TASK ITEM:
The answer must be every line from the listing that holds the string "glutamine".

RECORDS SHOWN:
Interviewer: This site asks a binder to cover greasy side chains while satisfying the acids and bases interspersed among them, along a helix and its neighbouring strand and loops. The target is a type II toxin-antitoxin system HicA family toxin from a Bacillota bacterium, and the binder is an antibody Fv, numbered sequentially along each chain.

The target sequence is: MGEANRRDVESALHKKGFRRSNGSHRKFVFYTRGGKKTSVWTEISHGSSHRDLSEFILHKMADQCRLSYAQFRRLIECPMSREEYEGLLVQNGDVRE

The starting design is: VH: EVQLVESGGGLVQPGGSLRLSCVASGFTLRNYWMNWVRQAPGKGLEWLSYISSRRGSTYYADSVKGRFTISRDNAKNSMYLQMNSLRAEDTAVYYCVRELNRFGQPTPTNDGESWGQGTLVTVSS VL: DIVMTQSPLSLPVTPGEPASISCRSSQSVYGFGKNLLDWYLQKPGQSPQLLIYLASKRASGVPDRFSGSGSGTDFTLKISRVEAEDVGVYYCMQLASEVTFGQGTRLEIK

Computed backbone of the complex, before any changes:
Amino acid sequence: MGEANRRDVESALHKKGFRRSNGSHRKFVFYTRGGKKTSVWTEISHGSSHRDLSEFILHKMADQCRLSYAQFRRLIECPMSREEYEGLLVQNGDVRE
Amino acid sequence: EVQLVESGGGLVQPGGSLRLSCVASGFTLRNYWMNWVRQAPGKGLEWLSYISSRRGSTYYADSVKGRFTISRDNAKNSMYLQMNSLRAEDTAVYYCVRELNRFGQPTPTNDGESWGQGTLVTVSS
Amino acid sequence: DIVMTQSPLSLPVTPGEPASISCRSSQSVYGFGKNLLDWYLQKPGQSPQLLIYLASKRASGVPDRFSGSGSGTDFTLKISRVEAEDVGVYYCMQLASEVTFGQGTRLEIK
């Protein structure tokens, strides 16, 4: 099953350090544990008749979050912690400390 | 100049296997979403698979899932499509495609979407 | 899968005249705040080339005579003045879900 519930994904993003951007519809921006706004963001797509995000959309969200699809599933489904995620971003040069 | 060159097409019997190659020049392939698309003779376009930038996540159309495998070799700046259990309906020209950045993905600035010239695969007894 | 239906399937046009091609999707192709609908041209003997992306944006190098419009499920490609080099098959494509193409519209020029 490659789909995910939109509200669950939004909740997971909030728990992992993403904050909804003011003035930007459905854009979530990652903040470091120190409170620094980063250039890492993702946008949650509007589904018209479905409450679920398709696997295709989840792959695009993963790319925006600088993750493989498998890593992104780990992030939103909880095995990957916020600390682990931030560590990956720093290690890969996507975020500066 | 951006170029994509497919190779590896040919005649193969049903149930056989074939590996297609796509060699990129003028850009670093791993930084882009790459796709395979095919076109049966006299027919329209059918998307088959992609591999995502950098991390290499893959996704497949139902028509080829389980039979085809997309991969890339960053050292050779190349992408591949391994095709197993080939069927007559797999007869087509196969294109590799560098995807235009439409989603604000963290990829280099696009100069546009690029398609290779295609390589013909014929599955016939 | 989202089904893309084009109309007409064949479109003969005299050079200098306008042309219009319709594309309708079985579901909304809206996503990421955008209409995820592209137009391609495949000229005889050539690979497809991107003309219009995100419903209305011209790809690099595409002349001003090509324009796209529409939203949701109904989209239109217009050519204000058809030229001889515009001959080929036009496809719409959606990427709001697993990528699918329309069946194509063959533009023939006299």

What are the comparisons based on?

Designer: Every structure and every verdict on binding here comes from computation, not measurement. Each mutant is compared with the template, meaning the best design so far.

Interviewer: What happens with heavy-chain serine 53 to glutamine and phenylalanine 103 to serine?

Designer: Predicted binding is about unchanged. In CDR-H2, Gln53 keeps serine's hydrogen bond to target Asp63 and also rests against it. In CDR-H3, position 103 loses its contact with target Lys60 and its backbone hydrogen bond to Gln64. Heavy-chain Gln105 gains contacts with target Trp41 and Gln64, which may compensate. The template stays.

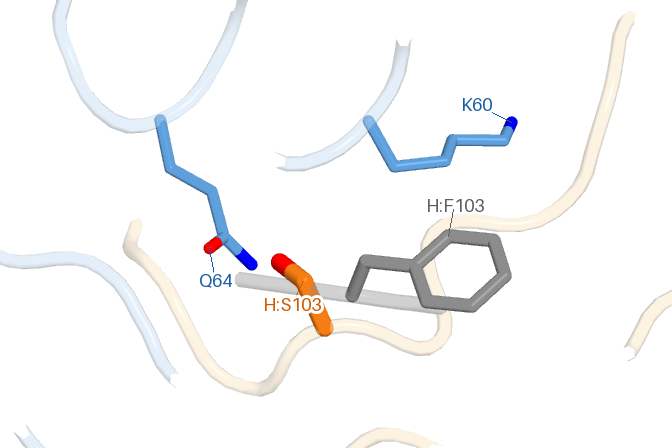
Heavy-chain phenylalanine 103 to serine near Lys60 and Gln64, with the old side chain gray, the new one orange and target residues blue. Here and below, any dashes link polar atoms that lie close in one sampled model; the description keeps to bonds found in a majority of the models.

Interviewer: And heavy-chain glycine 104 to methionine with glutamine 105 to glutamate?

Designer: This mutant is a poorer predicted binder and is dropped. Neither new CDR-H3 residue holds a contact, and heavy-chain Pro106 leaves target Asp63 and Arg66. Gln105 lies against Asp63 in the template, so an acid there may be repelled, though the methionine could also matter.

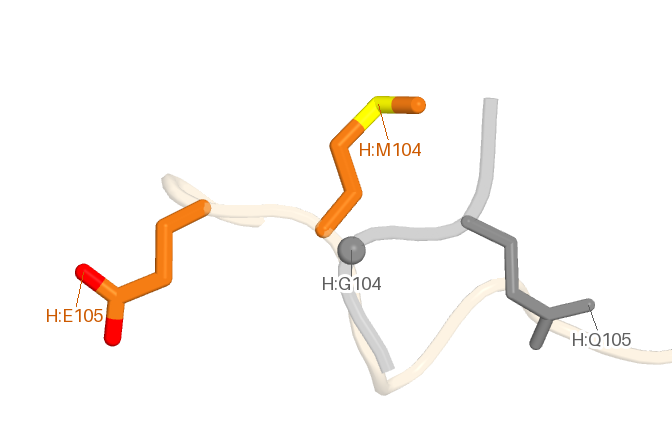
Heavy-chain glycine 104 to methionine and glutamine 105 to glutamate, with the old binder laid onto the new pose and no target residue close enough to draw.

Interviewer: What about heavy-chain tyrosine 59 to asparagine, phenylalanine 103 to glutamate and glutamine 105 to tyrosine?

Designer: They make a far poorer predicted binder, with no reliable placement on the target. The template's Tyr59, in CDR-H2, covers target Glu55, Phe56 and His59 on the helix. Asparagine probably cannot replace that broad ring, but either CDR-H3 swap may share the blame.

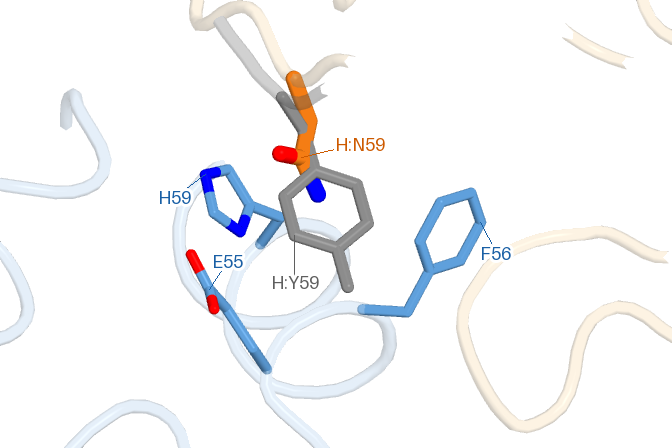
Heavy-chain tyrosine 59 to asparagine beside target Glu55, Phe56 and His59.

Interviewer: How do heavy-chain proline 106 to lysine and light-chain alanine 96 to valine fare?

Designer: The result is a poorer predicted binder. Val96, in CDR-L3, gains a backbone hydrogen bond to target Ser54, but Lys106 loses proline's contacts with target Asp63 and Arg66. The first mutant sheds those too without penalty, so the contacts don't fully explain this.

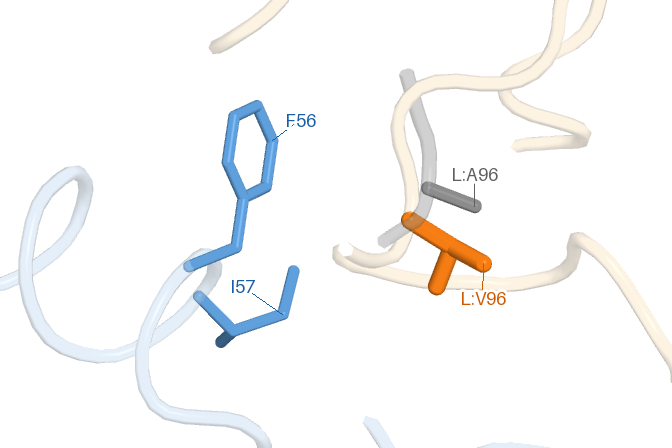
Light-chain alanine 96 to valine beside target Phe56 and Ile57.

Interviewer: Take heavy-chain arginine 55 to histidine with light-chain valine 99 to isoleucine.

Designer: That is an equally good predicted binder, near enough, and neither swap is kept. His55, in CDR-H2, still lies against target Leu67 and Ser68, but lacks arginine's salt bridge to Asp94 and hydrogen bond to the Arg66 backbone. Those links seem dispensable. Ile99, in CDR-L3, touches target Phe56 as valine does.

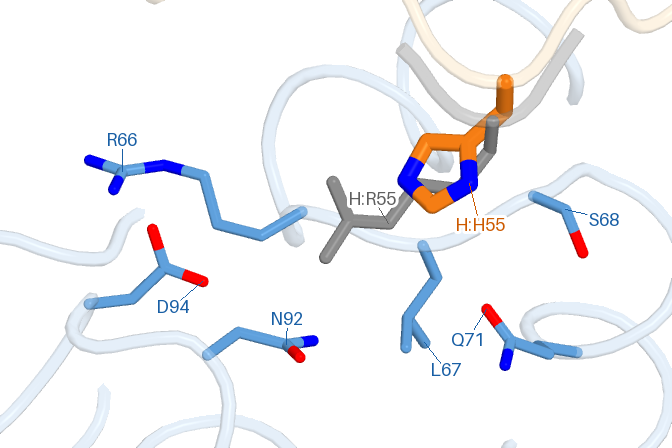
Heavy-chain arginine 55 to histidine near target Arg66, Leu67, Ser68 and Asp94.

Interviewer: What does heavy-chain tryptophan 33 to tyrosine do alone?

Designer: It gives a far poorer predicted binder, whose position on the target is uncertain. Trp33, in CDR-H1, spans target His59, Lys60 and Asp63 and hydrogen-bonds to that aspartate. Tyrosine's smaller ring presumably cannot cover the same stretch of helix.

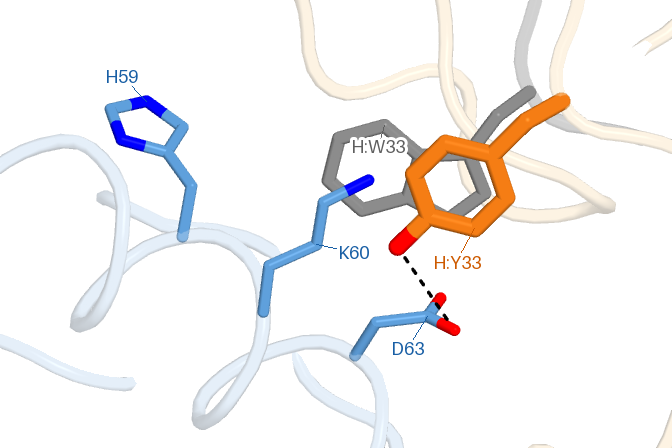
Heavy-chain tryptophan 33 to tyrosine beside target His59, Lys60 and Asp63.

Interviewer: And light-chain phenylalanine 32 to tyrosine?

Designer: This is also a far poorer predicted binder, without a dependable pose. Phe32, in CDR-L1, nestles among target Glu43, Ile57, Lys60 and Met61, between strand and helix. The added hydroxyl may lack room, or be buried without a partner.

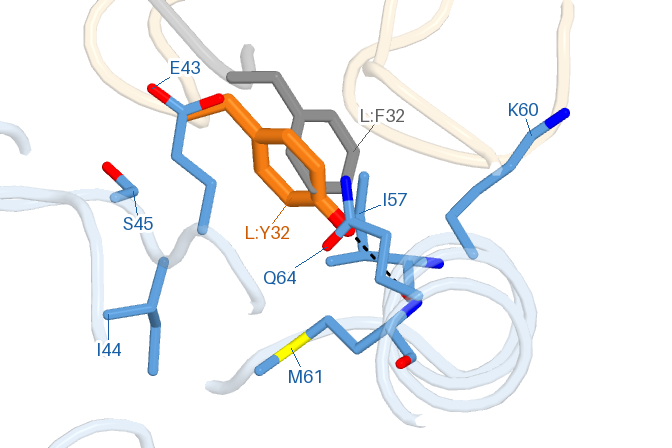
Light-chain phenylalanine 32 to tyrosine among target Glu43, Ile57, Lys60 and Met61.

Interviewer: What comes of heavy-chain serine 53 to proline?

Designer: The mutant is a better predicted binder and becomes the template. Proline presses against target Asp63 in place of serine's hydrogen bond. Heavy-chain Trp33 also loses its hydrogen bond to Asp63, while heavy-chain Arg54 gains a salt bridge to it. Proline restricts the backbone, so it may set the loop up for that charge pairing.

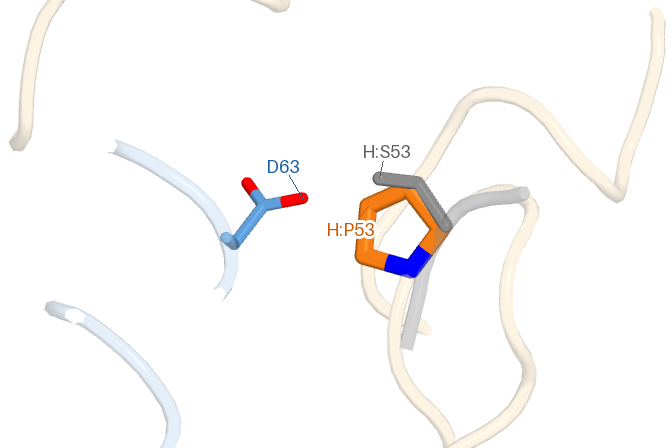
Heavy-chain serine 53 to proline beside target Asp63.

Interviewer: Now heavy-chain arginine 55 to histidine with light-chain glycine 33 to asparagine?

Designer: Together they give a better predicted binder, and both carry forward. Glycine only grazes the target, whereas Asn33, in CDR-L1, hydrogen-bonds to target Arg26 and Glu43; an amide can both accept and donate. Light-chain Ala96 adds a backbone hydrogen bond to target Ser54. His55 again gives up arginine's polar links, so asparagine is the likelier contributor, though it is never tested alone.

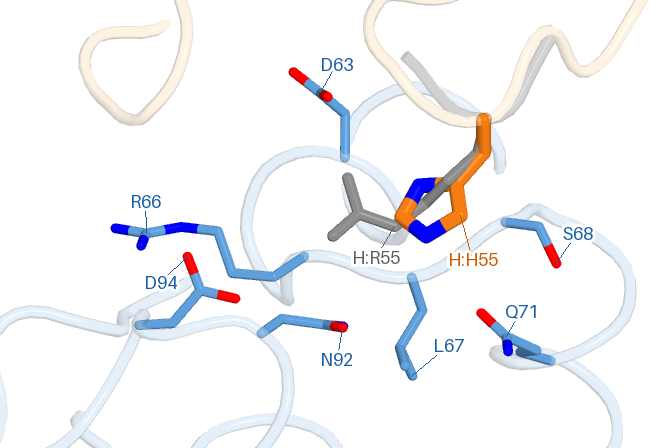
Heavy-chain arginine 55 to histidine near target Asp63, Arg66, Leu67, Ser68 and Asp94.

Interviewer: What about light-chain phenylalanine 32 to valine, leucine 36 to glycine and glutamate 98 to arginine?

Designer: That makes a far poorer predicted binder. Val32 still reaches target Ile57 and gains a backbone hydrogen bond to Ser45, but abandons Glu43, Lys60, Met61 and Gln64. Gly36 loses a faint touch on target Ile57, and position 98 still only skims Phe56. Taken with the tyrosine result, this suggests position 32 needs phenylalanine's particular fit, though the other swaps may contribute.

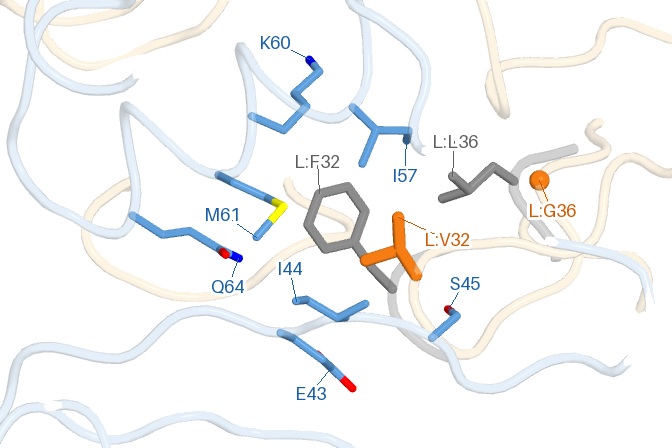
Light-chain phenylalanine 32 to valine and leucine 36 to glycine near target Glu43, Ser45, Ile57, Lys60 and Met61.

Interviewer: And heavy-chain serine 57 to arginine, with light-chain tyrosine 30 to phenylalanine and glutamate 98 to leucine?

WRITTEN REPLY:
Interviewer: What happens with heavy-chain serine 53 to glutamine and phenylalanine 103 to serine?
Interviewer: And heavy-chain glycine 104 to methionine with glutamine 105 to glutamate?
Heavy-chain glycine 104 to methionine and glutamine 105 to glutamate, with the old binder laid onto the new pose and no target residue close enough to draw.
Interviewer: What about heavy-chain tyrosine 59 to asparagine, phenylalanine 103 to glutamate and glutamine 105 to tyrosine?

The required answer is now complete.